**Task item:**
Go to the line that contains "With T57I in" in the records below and repeat it, and each line after it, exactly through the end, omitting pictures.

**Record set:**
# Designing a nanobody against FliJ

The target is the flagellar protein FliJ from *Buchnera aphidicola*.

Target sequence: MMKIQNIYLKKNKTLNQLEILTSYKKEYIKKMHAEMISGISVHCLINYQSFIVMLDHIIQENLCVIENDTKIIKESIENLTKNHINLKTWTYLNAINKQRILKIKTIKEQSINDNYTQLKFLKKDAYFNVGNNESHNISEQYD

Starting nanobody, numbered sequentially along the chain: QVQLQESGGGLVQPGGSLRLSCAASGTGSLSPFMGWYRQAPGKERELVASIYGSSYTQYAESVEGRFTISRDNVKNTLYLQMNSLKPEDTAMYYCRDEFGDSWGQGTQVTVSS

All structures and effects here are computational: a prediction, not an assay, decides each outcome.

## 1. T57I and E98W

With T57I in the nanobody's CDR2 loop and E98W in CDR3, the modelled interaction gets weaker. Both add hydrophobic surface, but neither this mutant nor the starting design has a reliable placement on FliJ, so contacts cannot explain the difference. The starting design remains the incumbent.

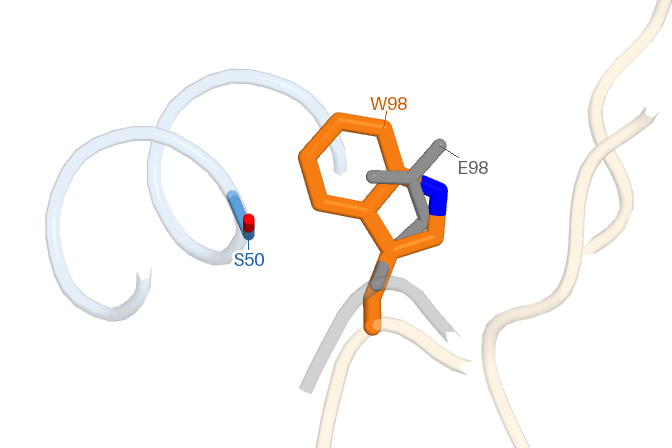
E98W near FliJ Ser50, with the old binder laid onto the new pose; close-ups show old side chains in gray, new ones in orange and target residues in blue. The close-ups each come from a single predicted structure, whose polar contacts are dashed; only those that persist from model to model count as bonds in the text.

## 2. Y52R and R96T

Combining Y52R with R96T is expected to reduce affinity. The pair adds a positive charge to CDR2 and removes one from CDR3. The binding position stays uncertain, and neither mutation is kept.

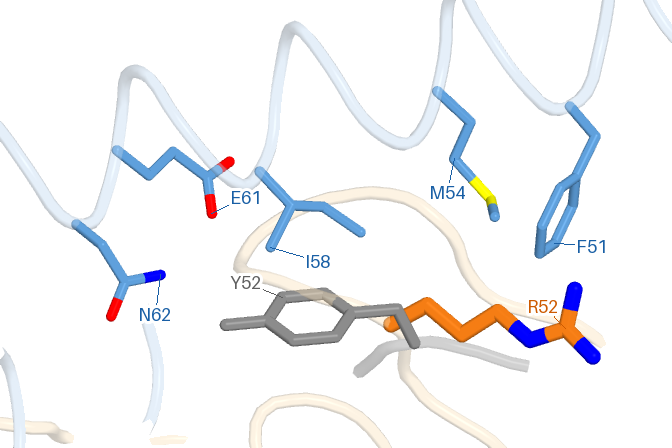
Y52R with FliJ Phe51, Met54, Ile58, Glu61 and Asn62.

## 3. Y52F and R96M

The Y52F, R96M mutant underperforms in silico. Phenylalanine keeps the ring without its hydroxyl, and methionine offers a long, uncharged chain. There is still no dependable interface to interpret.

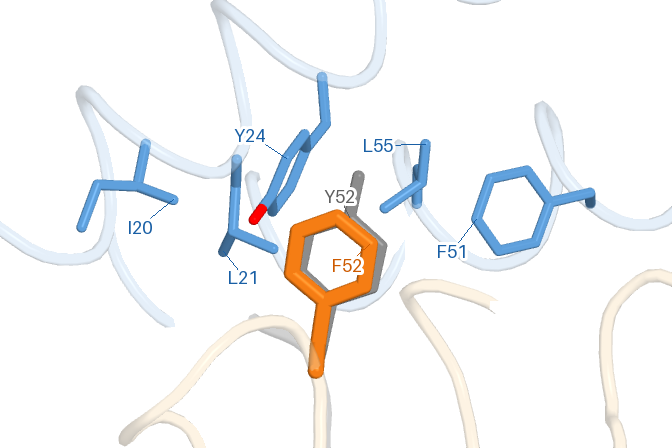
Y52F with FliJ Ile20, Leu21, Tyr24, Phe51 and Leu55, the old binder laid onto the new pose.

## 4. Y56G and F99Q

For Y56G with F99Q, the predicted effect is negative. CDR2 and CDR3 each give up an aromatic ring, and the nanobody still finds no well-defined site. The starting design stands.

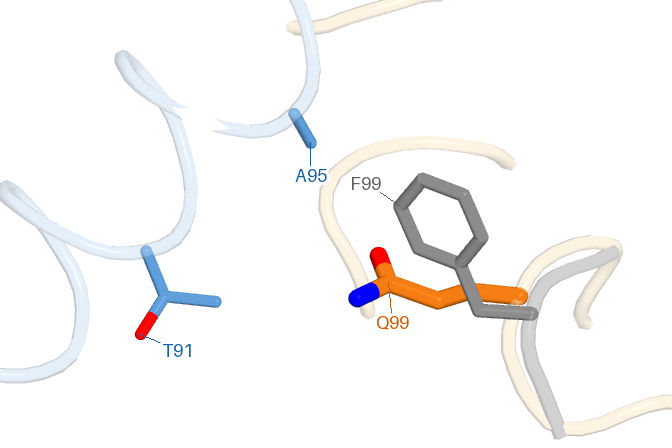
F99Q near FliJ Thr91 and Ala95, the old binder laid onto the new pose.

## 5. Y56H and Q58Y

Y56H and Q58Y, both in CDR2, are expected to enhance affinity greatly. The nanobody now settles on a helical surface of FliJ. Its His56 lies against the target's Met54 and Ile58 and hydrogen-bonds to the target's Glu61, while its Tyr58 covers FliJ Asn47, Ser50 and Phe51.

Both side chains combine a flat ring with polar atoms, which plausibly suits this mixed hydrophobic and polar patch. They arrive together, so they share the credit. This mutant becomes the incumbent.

**Exercise solution:**
With T57I in the nanobody's CDR2 loop and E98W in CDR3, the modelled interaction gets weaker. Both add hydrophobic surface, but neither this mutant nor the starting design has a reliable placement on FliJ, so contacts cannot explain the difference. The starting design remains the incumbent.

E98W near FliJ Ser50, with the old binder laid onto the new pose; close-ups show old side chains in gray, new ones in orange and target residues in blue. The close-ups each come from a single predicted structure, whose polar contacts are dashed; only those that persist from model to model count as bonds in the text.

## 2. Y52R and R96T

Combining Y52R with R96T is expected to reduce affinity. The pair adds a positive charge to CDR2 and removes one from CDR3. The binding position stays uncertain, and neither mutation is kept.

Y52R with FliJ Phe51, Met54, Ile58, Glu61 and Asn62.

## 3. Y52F and R96M

The Y52F, R96M mutant underperforms in silico. Phenylalanine keeps the ring without its hydroxyl, and methionine offers a long, uncharged chain. There is still no dependable interface to interpret.

Y52F with FliJ Ile20, Leu21, Tyr24, Phe51 and Leu55, the old binder laid onto the new pose.

## 4. Y56G and F99Q

For Y56G with F99Q, the predicted effect is negative. CDR2 and CDR3 each give up an aromatic ring, and the nanobody still finds no well-defined site. The starting design stands.

F99Q near FliJ Thr91 and Ala95, the old binder laid onto the new pose.

## 5. Y56H and Q58Y

Y56H and Q58Y, both in CDR2, are expected to enhance affinity greatly. The nanobody now settles on a helical surface of FliJ. Its His56 lies against the target's Met54 and Ile58 and hydrogen-bonds to the target's Glu61, while its Tyr58 covers FliJ Asn47, Ser50 and Phe51.

Both side chains combine a flat ring with polar atoms, which plausibly suits this mixed hydrophobic and polar patch. They arrive together, so they share the credit. This mutant becomes the incumbent.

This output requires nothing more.